她们是在舌吻吗?
好像是的,我没看到。
给你们在她们的嘴里装个微型摄像头,舌吻一眼就看到了,行不行?
行,我出钱,集资。
李宴松开颜璟,扫了一眼弹幕,差点没晕过去,怎么就那么色呢。
颜璟习惯了,淡淡扫她一眼,道:“臣明日就可让陛下入朝亲政。”
李宴睁大了眼睛,不甘心,又说一句:“阮卿还说,给朕些要职。”
“是吗?陛下有自己的人可以用?”颜璟嗤笑。
李宴摇首,“没有,但朕知晓哪些人是良臣,是经世之才。朕不需要自己的人脉,朕需要的是良臣。”

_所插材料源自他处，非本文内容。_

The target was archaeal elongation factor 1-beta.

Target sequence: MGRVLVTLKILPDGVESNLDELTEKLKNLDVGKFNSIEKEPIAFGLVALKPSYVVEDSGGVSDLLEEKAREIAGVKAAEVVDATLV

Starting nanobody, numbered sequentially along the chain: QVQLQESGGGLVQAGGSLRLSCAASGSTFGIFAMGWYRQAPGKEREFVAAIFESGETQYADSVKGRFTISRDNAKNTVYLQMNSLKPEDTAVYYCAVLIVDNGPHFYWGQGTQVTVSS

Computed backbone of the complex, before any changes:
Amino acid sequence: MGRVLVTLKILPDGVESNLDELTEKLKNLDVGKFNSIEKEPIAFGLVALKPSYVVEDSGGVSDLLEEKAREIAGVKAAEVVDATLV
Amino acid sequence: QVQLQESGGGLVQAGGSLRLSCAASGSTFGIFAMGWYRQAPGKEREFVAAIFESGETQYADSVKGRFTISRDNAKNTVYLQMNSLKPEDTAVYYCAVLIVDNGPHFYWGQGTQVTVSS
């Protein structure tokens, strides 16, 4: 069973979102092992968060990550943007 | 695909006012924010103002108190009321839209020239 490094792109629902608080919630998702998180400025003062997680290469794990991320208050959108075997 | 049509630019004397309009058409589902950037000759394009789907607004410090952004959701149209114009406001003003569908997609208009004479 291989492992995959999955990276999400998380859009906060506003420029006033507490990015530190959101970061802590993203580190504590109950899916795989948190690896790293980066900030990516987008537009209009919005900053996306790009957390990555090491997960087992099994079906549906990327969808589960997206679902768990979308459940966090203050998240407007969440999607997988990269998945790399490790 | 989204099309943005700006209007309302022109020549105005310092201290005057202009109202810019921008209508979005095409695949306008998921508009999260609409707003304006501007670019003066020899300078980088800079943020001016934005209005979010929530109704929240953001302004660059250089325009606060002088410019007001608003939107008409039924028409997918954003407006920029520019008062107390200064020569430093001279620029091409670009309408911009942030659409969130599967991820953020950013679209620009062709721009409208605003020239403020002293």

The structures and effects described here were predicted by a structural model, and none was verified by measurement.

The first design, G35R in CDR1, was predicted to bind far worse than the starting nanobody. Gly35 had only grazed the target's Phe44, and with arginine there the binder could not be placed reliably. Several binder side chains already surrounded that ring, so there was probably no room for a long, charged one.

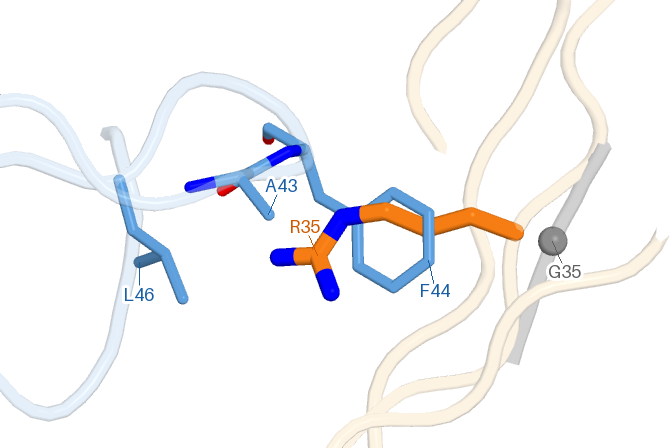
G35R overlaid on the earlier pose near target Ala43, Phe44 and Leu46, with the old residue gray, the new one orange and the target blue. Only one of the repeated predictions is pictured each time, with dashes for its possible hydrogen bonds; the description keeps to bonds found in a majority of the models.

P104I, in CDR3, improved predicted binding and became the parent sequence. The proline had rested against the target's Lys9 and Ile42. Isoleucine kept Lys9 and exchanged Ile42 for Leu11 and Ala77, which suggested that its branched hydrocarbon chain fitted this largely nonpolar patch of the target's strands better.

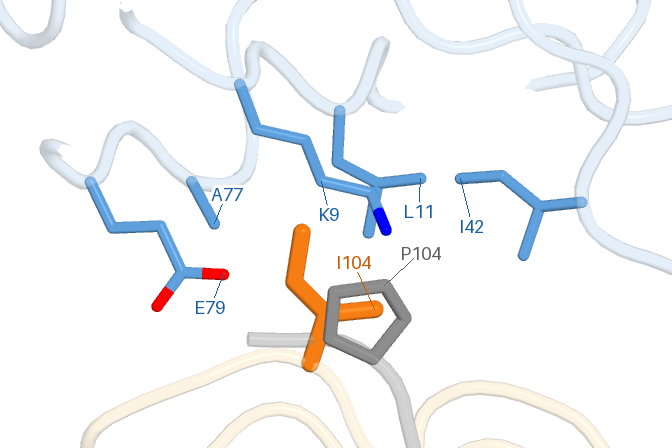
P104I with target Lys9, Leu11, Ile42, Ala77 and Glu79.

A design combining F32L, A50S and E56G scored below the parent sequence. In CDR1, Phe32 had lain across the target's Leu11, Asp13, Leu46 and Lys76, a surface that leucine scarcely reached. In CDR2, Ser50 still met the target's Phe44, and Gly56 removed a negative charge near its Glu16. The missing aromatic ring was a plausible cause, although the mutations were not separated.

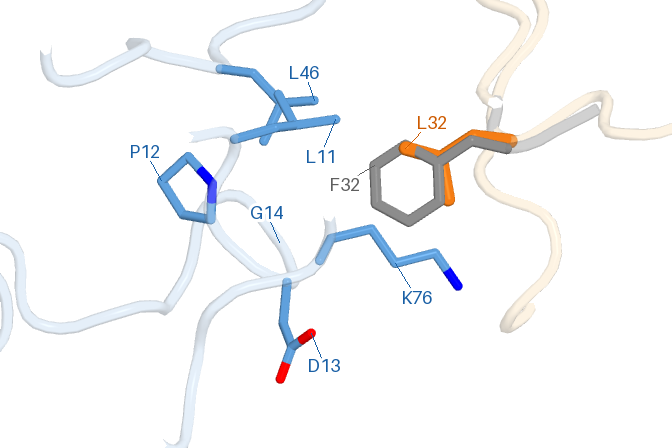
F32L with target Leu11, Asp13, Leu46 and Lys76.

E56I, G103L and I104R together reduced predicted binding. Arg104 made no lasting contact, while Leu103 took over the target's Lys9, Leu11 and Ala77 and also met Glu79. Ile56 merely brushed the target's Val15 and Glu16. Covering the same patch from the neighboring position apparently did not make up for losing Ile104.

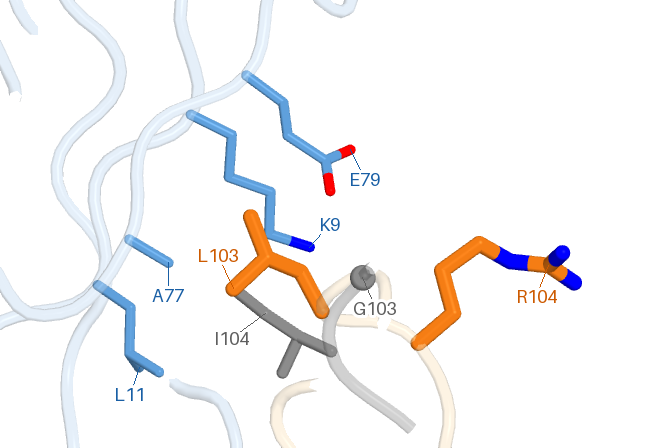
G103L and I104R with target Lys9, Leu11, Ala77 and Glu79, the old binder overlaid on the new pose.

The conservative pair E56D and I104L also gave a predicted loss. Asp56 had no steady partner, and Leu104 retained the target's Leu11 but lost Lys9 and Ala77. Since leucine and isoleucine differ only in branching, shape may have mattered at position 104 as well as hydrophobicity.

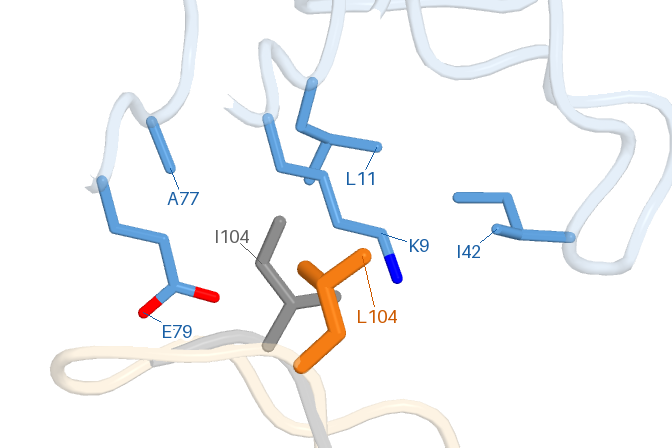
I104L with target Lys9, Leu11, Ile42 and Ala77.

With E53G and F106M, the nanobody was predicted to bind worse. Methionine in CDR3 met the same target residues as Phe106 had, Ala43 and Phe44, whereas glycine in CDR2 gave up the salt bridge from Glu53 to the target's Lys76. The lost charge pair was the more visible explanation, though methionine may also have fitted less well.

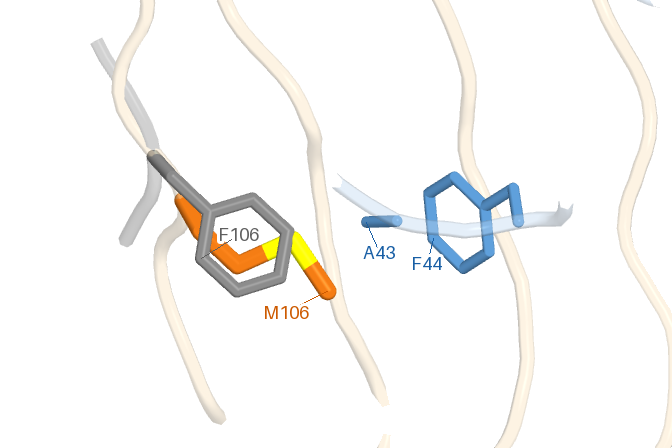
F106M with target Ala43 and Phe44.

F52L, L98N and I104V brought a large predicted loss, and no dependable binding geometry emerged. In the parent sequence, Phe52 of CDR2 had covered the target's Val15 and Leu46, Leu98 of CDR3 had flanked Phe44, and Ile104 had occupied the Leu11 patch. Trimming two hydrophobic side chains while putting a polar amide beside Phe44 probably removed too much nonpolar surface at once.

“丞相,朕想做明君,不做沉迷欢乐的君主。海晏河清,天下大定。”
“是吗?臣给陛下五个要职,至于安插何人,陛下自己做主。”颜璟忽而落寞,养了五年的崽子改邪归正了,嚷着做明君,不知怎地,她忽感落寞。
或许,本就不是一条船上的人。
颜璟走了,李宴不知所措。
颜璟说话算话,午后召集重臣开朝会,请陛下入席,明日请陛下入早朝。
从此,李宴亲政,手握山河玉玺。
鹬蚌相争,渔翁得利。
李宴选的五人,多是出自没落士族,寒门虽说好用,眼下不适合。他们不能与颜璟与四府相争,只能放弃。
五人领了官职后,入大殿谢恩。
李宴作势勉励几句,为官为民,鼓励他们为百姓着想。
明面上她亲政了,但大事依旧做不得主,好在,比以前坐井观天胜过许多。
阮青明失去先机,立皇夫一事被压了下来。民间胜传皇帝与丞相有肌肤之亲,阮青明不耻,不肯放弃,又与皇帝继续谈判。
李宴在这时,继续与颜璟周旋,得了不少益处。
过了端午,天气愈发炎热,李宴让人按照古代用水车造成水房,堪比空调房,凉快许多。
颜璟畏热,将公务搬去水房与李宴同住。
李宴讽刺她:“外间传得可难听了,丞相就不知晓避嫌吗?”
“陛下想的不就是眼前的局面吗?鹬蚌相争渔翁得利,臣顺从陛下的心意,陛下怎地还不高兴?”颜璟精神不好,今年夏日格外热。酷热下,人都没了精神。
李宴趴在凉席上,托腮看着对方,“丞相,你很累吗?”
“陛下聒噪了,闭嘴。”颜璟拿着朱笔,顿了半晌,看向外间的烈日。
李宴不做所措,看向弹幕。
丞相热啦,给她降温。我有空调,你要来吗?
丞相,我有雪糕,你来吗?
丞相,我有空调雪糕冰果茶,快来!
李宴愤恨,弹幕竟然和她抢女主,过分!
颜璟停下朱笔,走到窗前,水车带动下,微末的凉风打在了脸上,燥热的心始终无法安定。
在冰冷的地方待得时间长了,来了京城多年,始终无法适应京城的气候。
李宴看着窗下纤细的背影,道:“拿些冰来。”
颜璟当作没有听见,回身之际,却不见小皇帝了,许是出去玩了。
回到座位上,抬手拿笔,深吸一口气,半晌却写不了一字。
不知何时,吹进来的风凉了下来,凉丝丝,蓦地抬首,四下无人,窗下多了些冰块。
再度提笔,屏息凝神,那股燥热被驱赶走了。
李宴进来时,丞相提笔在写,显然安静下来了。她捧着果茶喝了一口,让人给颜璟送了一盏冰果茶。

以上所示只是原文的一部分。